La « dolce vita » n’est pas en reste non plus, et vient rapidement nous enlacer (ceux qui sont déjà partis retrouver les bras de Mama maria en savent quelque chose).
Dès que l’on entre dans le village, surtout par une belle journée ensoleillée d’été, un sentiment de bien-être vous envahit rapidement.

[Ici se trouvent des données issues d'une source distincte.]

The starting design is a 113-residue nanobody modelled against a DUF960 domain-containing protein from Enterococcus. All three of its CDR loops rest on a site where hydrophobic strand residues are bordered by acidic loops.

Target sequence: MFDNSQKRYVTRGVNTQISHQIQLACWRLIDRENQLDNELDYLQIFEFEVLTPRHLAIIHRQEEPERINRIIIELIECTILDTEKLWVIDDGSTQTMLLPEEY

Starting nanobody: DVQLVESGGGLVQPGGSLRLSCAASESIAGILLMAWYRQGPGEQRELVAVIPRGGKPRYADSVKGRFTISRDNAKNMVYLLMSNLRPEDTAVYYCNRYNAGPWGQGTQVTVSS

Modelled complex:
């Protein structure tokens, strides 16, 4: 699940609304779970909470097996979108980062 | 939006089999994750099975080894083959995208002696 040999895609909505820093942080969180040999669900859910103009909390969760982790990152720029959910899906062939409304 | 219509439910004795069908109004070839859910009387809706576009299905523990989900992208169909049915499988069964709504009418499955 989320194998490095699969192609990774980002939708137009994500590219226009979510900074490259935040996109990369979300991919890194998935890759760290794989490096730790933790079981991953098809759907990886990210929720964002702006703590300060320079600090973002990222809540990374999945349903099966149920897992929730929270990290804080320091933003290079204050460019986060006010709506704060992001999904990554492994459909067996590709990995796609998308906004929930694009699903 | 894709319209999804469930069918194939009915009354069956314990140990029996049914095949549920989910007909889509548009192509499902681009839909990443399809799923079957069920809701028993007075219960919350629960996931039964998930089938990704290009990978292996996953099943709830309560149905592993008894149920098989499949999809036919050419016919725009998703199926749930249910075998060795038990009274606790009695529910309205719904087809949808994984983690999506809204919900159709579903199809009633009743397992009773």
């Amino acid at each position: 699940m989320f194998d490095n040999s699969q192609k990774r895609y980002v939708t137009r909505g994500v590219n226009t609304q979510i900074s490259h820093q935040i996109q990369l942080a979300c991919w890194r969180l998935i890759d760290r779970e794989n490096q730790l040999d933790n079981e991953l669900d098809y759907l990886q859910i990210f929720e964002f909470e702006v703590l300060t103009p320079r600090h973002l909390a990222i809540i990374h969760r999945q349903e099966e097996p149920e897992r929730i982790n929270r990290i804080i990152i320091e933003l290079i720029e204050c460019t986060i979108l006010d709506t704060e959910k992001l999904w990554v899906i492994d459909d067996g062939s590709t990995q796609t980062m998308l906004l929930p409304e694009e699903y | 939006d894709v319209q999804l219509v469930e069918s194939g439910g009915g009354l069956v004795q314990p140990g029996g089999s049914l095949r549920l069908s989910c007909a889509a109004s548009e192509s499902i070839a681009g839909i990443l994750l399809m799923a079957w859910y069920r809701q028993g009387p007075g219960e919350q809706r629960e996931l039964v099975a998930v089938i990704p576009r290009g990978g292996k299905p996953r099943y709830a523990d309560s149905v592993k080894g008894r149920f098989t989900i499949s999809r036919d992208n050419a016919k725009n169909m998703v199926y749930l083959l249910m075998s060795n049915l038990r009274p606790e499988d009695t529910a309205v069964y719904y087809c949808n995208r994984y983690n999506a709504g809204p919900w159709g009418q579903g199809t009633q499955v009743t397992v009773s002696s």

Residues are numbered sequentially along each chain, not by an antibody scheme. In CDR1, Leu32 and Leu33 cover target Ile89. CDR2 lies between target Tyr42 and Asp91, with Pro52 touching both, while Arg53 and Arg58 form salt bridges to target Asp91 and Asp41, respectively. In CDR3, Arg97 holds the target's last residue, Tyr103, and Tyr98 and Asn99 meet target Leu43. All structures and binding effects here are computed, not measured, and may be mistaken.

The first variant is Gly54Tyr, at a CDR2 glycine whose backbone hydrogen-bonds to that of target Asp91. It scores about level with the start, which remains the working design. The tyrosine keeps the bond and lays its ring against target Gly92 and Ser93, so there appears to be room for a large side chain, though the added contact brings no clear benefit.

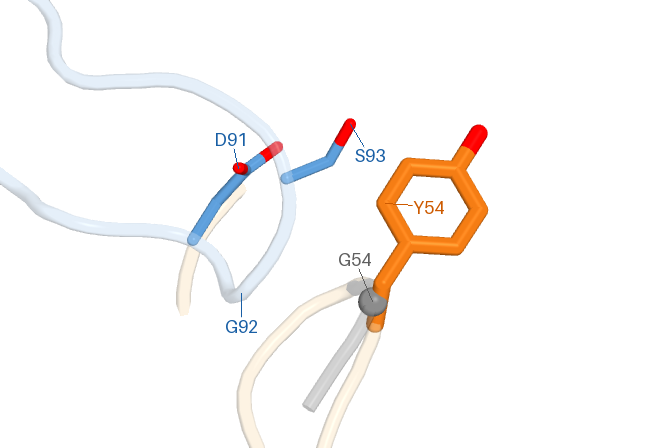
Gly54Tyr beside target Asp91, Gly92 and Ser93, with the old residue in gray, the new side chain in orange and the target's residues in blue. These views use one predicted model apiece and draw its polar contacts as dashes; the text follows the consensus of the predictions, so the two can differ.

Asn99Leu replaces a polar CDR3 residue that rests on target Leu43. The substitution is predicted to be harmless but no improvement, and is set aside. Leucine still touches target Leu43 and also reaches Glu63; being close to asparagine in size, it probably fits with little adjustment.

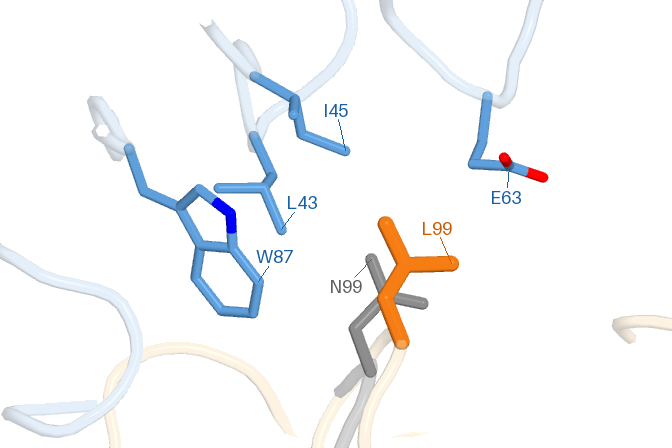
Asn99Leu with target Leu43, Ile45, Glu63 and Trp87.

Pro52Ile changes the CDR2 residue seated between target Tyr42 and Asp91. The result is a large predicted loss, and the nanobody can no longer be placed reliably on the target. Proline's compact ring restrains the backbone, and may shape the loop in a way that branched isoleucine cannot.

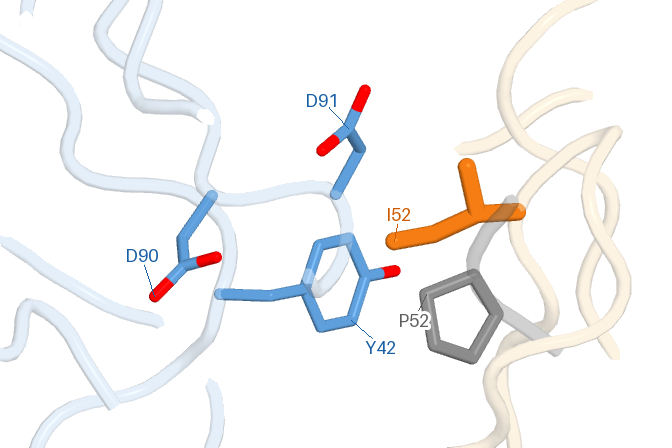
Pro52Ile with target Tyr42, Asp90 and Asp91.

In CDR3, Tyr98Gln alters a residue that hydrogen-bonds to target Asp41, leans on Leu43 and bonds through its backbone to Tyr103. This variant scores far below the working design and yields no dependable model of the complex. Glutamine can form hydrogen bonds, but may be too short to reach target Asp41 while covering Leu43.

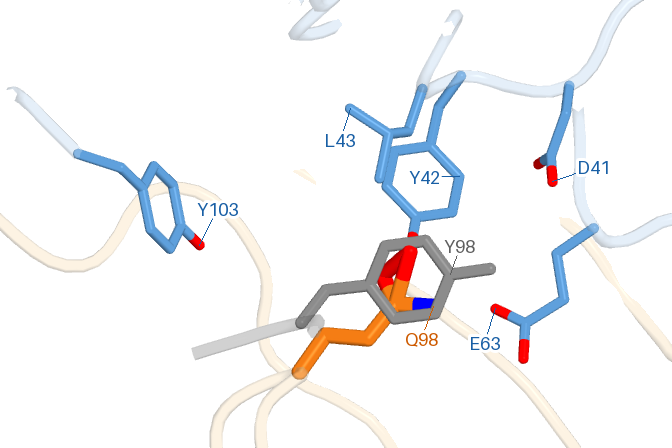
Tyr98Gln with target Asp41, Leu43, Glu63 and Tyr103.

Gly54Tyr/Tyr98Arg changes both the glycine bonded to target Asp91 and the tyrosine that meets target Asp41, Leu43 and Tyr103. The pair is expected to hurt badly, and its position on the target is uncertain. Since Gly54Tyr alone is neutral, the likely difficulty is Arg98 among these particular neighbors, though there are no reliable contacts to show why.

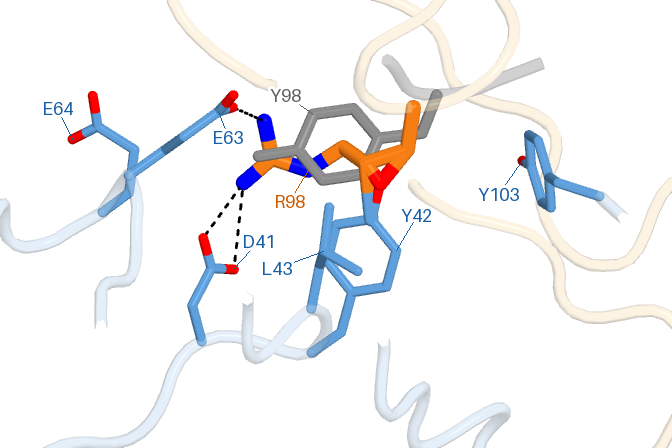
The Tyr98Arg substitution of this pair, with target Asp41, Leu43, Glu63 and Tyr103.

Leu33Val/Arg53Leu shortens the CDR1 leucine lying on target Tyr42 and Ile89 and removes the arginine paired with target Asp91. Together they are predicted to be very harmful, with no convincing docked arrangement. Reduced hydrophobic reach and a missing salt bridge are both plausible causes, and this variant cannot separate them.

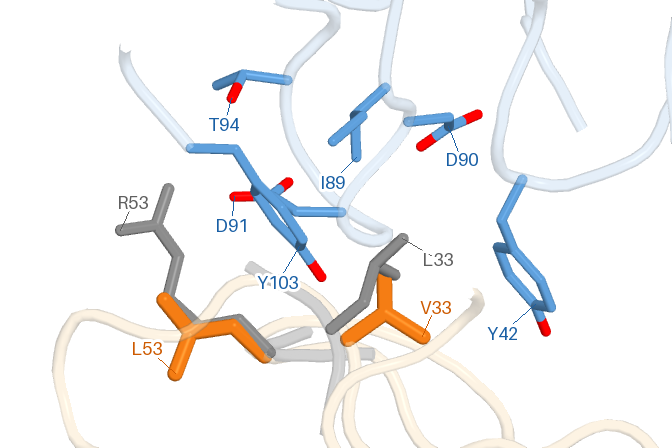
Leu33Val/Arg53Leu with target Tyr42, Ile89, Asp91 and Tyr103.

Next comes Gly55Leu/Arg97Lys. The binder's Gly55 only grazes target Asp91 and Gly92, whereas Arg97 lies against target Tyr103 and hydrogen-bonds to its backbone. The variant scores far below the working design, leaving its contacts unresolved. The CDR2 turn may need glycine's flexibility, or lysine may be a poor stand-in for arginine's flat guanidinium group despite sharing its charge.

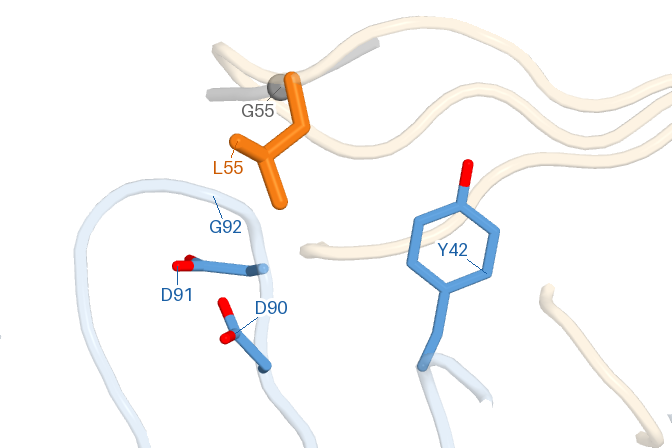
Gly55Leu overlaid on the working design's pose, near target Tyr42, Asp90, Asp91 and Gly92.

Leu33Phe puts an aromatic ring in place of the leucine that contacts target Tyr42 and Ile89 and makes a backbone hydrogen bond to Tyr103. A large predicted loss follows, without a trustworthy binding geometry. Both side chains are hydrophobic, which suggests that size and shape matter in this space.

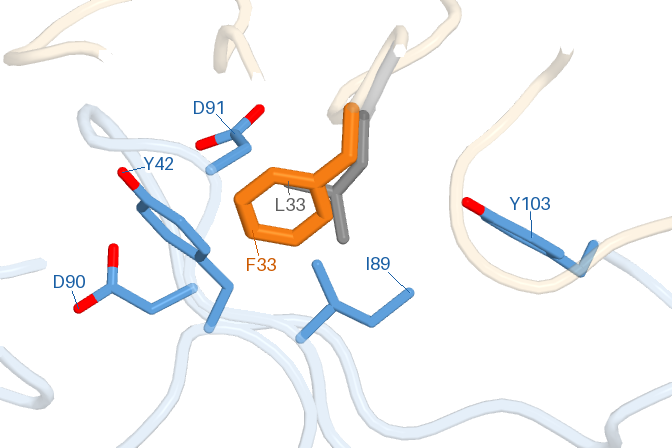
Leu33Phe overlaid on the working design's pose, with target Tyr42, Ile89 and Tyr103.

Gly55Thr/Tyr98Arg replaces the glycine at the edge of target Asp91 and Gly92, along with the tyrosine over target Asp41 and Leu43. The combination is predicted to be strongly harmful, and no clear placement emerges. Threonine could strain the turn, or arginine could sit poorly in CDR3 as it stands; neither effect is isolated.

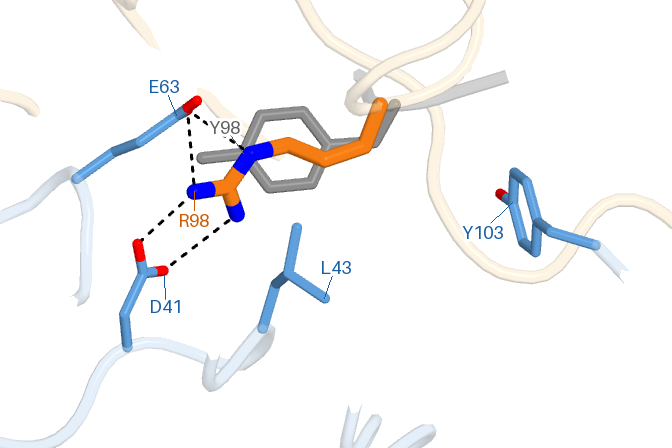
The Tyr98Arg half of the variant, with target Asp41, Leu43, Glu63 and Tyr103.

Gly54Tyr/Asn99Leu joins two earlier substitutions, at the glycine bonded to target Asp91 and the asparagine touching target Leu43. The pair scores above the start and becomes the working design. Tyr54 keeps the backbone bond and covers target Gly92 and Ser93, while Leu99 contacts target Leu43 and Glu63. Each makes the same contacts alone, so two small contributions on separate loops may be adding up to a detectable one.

Et tout est là ensuite pour vous maintenir dans cet état de semi-abandon délicieux le temps de la visite : une esplanade magnifique en guise de mise en bouche, des bancs à n’en plus finir à l’ombre des maisons joliment accolées, des chaises, des terrasses de cafés, des restaurants, des petites places, des façades décorées de bibelots ou de tableaux, des volets peints, des vélos anciens, des arbres en pots, des branches feuillues qui serpentent sur les murs, une balade le long des remparts, des vues panoramiques, des rires, des gens assis sur le seuil de leur porte profitant de la quiétude d’un instant, des grillons du soir… n’en jetez plus, nous sommes repus. « C’est où déjà le bar le plus proche pour siroter une petite menthe à l’eau ?… »
INFORMATIONS PRATIQUES
VENIR EN SAC A DOS :
Depuis les principales villes de l’Istrie, ou même depuis la capitale Zagreb, Groznjan est accessible en bus, de façon plus ou moins directe selon la compagnie et l’horaire choisi.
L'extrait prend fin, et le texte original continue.